New data shows a strong correlation between family income and SAT scores, indicating the exam may act as a “wealth test” that advantages higher-income students.
Key Details
- Students from wealthier families tend to score higher on the SAT than lower-income peers due to advantages like well-funded schools, tutors, and extracurricular activities.
- The pandemic has exacerbated SAT score disparities, with average scores dropping the most among disadvantaged groups.
- Addressing the gap requires increased funding for lower-income school districts and expanding access to test prep resources.
- Children from the top 1% of families are twice as likely to attend an Ivy-Plus college (Ivy League, Stanford, MIT, Duke, and Chicago) compared to middle-class families with similar SAT/ACT scores.
Why It’s Important
The SAT has long been criticized as unfairly favoring wealthier test-takers, and new data backs up that claim. An analysis by The New York Times reports a consistent pattern between family income and students’ SAT scores. On average, teenagers whose families make over $200,000 per year scored about 400 points higher than students from families earning $20,000 or less.
The pandemic has only widened these disparities, likely due to unequal access to remote learning resources. Average SAT scores dropped by 46 points in 2022—the largest single-year decline in decades. However, the declines were not evenly distributed. Students who qualified for free lunches saw average scores drop by 63 points, nearly triple the decline among non-qualifying peers. This underscores the challenges lower-income students face in preparing for standardized tests.

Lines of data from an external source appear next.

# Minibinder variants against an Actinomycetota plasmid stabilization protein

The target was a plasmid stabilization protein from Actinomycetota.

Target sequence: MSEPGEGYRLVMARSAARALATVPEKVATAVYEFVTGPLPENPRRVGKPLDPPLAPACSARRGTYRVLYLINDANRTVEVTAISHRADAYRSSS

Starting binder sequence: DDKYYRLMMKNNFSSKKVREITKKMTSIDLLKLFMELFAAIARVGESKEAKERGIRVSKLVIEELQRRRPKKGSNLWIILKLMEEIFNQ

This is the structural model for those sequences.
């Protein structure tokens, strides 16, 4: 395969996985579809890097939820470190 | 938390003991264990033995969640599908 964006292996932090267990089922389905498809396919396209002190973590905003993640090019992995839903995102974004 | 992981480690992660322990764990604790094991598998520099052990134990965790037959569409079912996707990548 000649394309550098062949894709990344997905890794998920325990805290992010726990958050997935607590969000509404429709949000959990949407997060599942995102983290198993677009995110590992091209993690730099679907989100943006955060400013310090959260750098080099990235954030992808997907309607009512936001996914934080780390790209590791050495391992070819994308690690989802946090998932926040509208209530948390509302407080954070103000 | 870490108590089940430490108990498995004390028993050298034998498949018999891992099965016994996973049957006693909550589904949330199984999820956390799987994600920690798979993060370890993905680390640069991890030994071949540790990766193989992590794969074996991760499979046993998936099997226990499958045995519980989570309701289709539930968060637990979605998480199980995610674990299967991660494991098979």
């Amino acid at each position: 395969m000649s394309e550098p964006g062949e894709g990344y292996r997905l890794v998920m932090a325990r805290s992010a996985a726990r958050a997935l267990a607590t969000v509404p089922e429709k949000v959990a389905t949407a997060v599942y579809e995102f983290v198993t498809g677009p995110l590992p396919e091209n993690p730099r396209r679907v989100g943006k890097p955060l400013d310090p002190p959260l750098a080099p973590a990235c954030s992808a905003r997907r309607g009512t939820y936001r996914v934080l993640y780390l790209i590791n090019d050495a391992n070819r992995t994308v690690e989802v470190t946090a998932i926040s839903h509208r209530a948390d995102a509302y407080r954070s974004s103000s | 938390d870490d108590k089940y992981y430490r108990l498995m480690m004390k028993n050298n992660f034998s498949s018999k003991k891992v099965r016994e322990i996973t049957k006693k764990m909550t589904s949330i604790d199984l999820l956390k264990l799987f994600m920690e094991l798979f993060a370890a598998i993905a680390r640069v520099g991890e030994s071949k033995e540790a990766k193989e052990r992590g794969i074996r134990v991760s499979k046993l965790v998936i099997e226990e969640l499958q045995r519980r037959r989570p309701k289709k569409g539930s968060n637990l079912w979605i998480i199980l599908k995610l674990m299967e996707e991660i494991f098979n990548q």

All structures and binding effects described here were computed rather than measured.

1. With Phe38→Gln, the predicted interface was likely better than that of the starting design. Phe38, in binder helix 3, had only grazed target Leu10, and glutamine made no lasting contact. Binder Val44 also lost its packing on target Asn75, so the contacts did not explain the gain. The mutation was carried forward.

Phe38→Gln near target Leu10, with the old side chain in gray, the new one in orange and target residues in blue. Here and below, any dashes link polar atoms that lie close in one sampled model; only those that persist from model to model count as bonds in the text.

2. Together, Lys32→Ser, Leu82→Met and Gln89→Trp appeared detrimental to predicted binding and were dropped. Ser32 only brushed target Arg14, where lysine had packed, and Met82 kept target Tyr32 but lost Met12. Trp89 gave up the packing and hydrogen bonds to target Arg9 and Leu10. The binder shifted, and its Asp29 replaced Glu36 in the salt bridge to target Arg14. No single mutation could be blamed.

Wealthier students tend to attend better-funded school districts with more rigorous curriculums and advanced courses. Their families can also afford private tutors and test prep services, costing thousands of dollars. These advantages result in much higher average SAT scores than lower-income students, who lack access to the same high-quality resources.

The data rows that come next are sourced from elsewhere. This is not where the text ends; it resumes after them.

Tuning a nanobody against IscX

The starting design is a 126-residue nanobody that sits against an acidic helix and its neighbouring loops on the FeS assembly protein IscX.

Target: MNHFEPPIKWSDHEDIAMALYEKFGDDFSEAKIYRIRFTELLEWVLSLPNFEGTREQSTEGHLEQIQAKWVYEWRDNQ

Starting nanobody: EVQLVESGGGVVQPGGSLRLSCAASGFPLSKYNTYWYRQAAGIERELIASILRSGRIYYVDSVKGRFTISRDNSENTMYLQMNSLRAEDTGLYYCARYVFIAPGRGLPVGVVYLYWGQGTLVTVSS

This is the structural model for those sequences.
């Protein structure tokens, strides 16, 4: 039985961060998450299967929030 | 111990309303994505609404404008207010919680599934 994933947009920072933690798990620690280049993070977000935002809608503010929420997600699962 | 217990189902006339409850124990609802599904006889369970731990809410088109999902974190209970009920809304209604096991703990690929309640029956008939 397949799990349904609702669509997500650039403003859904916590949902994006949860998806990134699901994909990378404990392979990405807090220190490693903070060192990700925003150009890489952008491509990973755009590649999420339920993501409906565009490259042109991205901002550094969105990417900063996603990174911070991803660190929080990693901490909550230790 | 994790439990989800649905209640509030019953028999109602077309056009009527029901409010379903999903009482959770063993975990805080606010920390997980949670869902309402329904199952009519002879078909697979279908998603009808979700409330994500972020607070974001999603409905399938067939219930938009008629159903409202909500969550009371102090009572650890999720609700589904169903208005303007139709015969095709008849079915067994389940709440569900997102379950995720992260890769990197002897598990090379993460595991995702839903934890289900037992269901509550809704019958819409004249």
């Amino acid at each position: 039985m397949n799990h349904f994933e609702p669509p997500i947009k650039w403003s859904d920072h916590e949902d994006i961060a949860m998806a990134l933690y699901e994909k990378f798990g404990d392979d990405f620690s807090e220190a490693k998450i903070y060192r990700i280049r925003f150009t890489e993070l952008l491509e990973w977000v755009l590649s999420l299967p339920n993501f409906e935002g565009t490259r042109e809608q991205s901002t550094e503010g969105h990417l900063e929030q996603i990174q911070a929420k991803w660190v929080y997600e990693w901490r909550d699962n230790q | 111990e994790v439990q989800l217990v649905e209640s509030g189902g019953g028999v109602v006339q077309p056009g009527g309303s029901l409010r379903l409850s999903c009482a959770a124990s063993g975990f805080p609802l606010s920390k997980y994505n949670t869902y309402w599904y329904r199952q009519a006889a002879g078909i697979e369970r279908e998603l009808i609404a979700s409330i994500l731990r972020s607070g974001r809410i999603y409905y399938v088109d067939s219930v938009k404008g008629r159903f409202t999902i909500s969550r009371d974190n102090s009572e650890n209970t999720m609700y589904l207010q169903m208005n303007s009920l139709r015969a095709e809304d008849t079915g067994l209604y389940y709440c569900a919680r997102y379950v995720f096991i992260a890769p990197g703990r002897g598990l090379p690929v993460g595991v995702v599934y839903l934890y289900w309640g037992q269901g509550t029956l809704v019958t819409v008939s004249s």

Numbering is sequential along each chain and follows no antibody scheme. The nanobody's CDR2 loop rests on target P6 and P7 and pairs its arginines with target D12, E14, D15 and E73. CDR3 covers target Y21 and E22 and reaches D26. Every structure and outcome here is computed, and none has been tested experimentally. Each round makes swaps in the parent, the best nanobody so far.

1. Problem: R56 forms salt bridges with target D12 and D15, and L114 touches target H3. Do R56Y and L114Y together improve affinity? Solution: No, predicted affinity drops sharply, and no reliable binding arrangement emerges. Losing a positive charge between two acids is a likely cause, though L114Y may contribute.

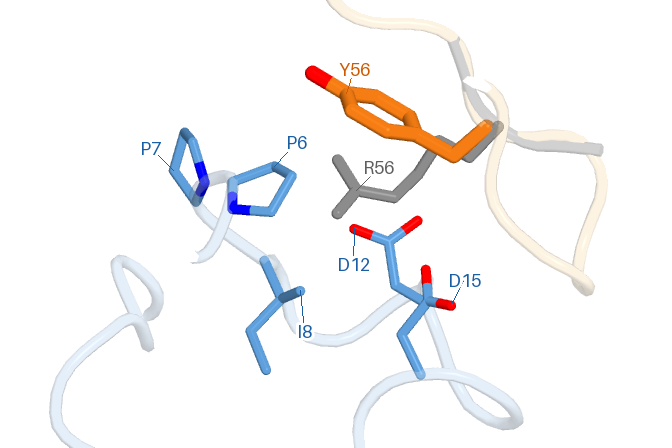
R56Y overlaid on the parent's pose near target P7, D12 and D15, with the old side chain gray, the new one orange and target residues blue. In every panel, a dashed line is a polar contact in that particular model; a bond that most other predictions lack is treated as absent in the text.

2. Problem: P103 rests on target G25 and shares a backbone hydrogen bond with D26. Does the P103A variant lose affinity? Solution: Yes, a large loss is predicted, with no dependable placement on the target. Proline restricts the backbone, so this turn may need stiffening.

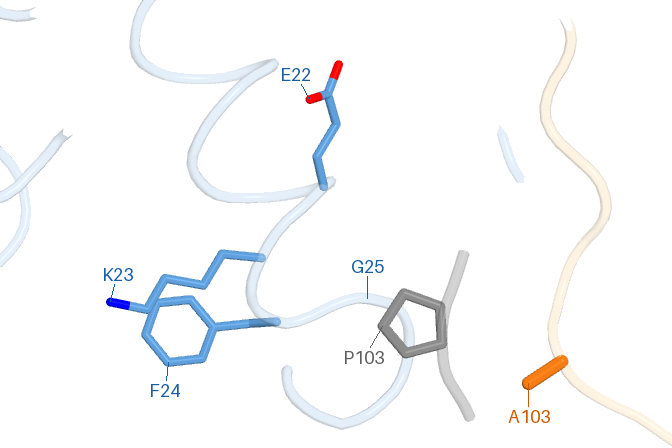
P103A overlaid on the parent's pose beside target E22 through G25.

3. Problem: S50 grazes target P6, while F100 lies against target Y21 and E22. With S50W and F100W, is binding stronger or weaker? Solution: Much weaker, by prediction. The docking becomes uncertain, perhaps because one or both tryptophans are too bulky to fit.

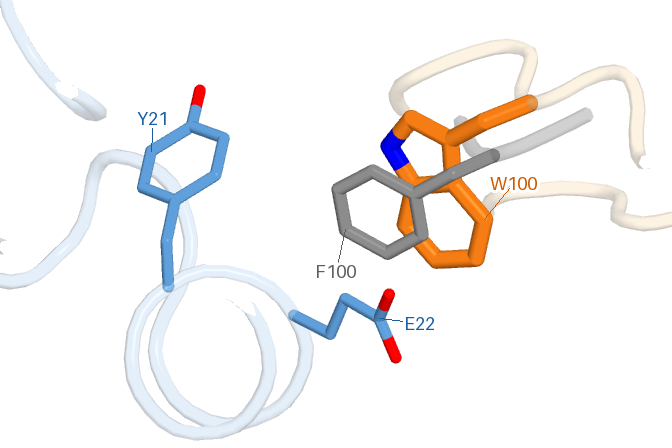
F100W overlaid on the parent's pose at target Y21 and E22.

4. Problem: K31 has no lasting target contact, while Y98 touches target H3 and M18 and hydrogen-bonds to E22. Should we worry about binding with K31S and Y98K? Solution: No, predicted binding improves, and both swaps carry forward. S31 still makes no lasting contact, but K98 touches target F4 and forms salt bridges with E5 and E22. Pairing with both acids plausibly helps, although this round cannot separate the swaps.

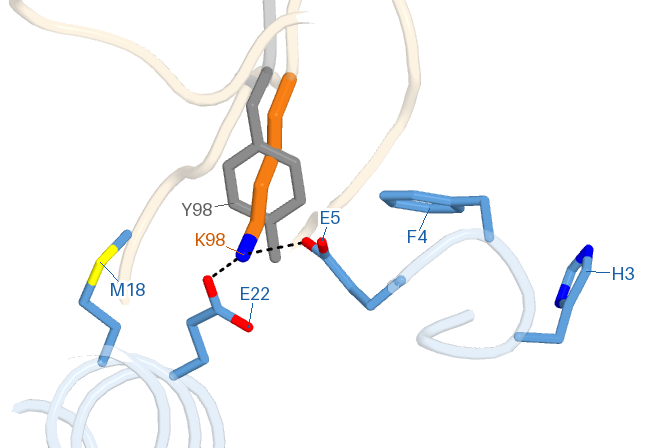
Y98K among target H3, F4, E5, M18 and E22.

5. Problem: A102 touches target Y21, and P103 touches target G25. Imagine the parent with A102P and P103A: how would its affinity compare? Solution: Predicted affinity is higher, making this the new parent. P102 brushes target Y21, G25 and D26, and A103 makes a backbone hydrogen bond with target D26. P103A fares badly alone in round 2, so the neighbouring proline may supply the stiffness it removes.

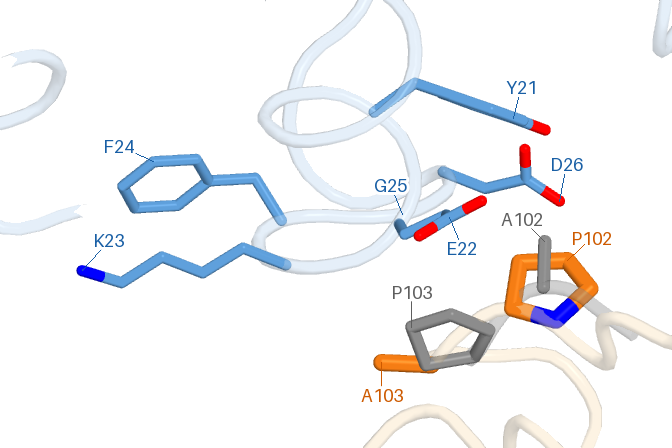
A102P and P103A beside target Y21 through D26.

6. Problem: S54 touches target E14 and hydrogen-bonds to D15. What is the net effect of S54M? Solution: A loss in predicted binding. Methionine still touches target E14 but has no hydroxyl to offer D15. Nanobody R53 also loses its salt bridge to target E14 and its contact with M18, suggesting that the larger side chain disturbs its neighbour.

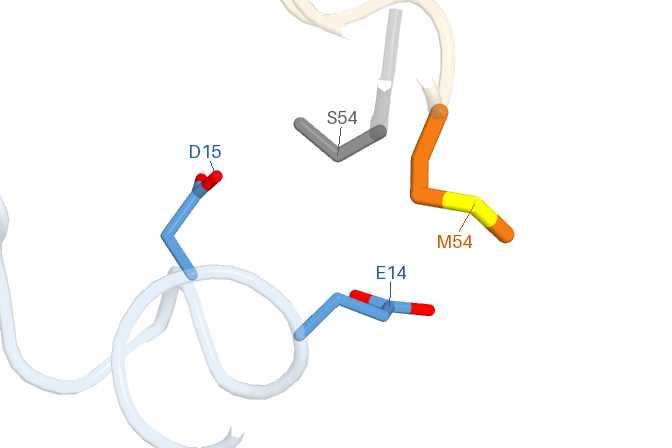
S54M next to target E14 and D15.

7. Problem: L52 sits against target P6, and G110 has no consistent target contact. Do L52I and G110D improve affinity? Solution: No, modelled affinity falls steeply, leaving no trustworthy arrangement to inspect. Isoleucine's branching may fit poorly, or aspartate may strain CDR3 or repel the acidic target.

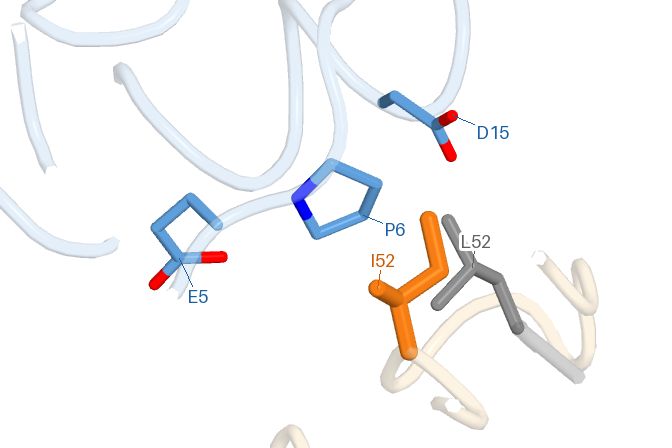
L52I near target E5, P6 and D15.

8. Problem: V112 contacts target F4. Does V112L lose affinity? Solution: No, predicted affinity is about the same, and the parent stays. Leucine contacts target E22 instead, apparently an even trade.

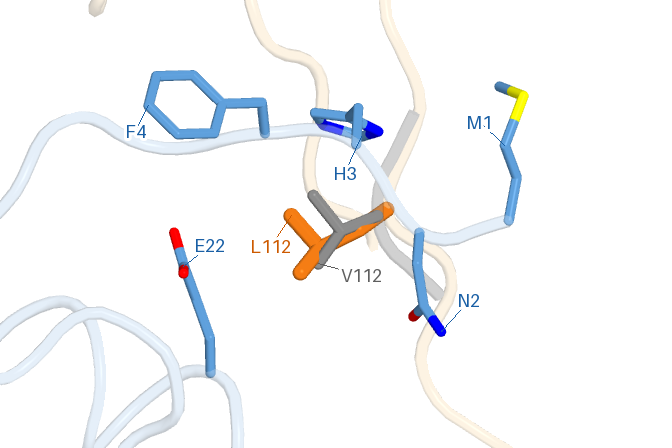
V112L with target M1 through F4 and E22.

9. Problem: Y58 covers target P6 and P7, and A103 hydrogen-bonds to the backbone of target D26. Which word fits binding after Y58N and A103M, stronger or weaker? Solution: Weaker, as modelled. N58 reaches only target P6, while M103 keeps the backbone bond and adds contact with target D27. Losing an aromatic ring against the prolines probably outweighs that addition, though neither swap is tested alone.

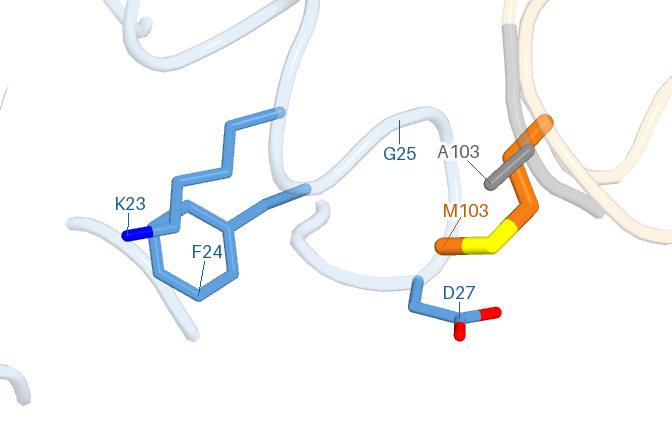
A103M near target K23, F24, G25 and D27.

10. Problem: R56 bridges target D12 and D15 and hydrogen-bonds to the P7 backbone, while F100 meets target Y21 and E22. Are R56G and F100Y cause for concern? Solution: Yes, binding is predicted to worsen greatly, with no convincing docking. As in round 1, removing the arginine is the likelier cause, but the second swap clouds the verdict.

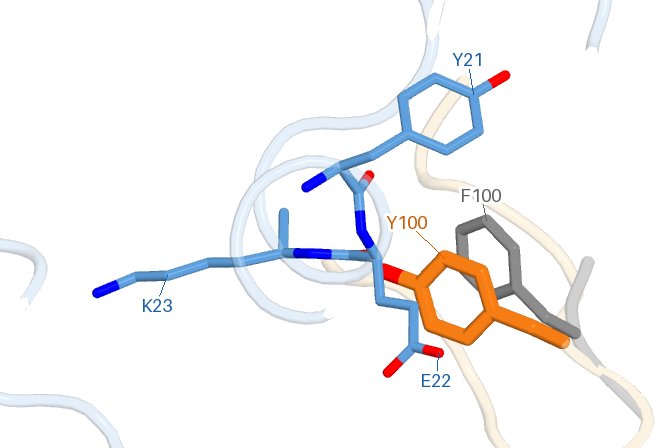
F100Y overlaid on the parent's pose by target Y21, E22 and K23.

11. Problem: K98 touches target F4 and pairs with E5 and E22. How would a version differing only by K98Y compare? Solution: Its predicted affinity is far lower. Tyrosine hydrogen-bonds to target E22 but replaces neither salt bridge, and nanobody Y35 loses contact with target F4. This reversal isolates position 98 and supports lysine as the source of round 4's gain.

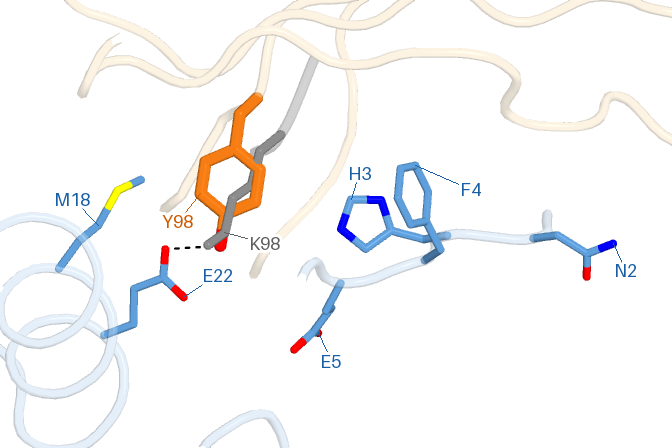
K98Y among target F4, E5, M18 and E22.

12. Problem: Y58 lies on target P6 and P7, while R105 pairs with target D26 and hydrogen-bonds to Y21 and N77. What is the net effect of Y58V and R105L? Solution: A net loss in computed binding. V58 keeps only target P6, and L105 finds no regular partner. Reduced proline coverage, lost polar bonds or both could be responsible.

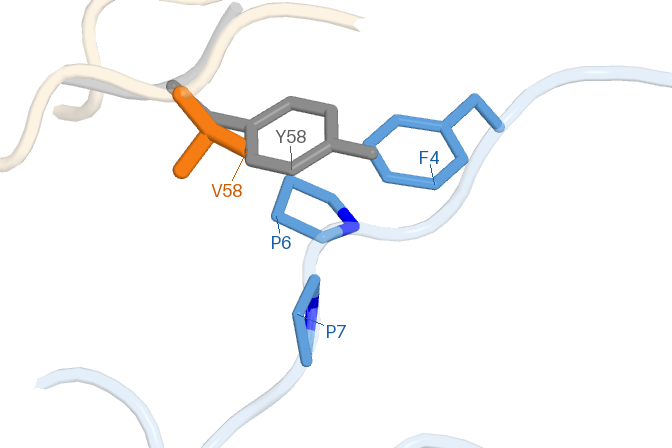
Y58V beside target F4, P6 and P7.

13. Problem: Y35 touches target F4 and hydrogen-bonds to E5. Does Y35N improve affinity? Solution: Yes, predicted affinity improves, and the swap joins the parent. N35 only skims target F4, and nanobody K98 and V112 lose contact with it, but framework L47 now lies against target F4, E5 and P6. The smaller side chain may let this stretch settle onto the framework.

Experts recommend increasing funding for schools in disadvantaged communities to help close the “wealth gap” on the SAT. They also advise expanding free or low-cost test preparation programs to level the playing field. While the SAT aims to provide an objective measure of college readiness, analysts argue that students’ scores continue to be strongly influenced by their families’ economic backgrounds. Addressing these disparities is key to ensuring fairness in college admissions.